Patrick Pérez et Frédéric Lesueur, Restitution du site du Mourral, in Jean Vaquer, « Le Mourral, (Trèbes, Aude) ; une enceinte annulaire du néolithique final », revue CNRS Info, été 2000, n° spécial Recherche et archéologies préventives.
Vaquer J. – Le Mourral, Trèbes (Aude), a fortified languedocian late neolithic site, reoccupied by Bell Beakers. In: The Bell Beakers « phenomenon», M. Benz and S. van Willigen ed, Actes du séminaire Das Clockenbecherphänomen, Freiburg 1997.
Nothing remains, eleven years on. The quarry has scraped the hilltop clear of all traces of this singular structure. I went there anyway – knowing there would be nothing to see but wanting simply to be there.
But I did not come away disappointed: nearby I saw this unmistakeable object – the base of a Greek or Roman amphora. And scattered around were further ceramic pieces.

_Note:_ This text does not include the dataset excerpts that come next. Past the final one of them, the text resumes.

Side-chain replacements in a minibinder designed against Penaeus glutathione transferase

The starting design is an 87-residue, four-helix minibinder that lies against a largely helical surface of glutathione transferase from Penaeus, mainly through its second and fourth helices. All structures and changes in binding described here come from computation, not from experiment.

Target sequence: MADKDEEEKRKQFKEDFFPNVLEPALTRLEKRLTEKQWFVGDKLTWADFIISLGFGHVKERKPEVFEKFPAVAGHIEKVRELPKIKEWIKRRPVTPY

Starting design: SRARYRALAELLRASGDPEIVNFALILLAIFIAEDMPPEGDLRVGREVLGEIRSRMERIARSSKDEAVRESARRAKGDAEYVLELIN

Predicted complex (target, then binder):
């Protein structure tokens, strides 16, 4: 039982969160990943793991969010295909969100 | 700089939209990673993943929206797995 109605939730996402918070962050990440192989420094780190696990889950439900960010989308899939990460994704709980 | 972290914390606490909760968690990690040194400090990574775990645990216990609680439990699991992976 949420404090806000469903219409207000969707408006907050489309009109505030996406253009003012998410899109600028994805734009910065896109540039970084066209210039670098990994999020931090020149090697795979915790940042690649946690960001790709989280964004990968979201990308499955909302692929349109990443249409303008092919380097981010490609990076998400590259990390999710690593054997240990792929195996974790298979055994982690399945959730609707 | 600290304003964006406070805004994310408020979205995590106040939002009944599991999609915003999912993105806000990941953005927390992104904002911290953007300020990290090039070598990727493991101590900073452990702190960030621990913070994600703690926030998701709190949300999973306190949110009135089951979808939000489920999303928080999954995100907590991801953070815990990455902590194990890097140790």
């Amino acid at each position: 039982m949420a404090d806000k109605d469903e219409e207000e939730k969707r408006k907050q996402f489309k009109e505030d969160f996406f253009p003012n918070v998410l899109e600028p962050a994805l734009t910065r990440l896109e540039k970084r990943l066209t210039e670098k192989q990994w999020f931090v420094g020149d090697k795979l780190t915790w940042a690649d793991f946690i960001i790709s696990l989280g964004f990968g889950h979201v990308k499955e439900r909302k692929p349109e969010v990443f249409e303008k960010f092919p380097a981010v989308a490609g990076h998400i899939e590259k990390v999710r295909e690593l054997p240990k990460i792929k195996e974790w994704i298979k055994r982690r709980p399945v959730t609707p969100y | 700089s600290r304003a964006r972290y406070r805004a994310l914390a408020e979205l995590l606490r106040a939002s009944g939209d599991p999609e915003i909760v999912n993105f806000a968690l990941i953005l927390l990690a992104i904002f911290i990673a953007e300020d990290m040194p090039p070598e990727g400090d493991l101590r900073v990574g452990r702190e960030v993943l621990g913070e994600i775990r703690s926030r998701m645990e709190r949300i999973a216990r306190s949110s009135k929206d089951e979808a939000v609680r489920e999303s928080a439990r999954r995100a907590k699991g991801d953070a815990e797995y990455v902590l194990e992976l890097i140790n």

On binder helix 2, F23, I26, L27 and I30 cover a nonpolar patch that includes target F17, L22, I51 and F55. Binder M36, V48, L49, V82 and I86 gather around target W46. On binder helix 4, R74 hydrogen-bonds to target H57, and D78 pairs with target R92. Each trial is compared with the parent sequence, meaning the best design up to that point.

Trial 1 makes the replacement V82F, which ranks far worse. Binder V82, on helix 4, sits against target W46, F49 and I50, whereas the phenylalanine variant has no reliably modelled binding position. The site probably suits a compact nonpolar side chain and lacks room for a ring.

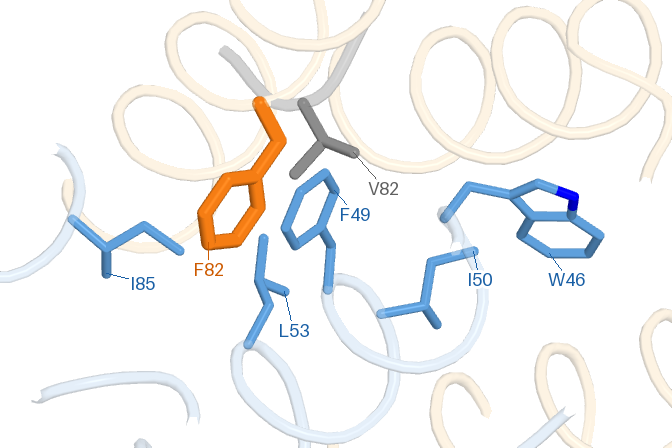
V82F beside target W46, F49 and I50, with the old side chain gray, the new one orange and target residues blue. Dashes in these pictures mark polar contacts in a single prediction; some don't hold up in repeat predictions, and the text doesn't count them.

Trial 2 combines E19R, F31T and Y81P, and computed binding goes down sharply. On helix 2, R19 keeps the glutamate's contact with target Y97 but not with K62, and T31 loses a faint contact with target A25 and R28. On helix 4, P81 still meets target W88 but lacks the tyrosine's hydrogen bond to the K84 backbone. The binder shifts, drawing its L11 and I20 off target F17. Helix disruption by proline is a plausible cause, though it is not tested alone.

I have carefully photographed the exact location, and noted their positions. I must now ask for some expert advice.
Most amphorae were produced with a pointed base to allow them to be stored in an upright position by being partly embedded in wet sand or soft ground. Being partly porous they would ‘wick’ moisture upwards, where it would evaporate and thus keep the contents cool. We have a modern terracotta wine-bottle cooler that works like this.
Amphorae varied greatly in height. The largest could stand as much as 1.5 m (5 ft) high, while some were under 30 cm (12 inches) high. Most were around 45 cm (18 inches) high. There was a significant degree of standardisation in some variants; the wine amphora held a standard measure of about 39 litres (41 quarts).
From the thickness of its body, the size of its base and its construction – the one I found could be one of the older and bigger ones.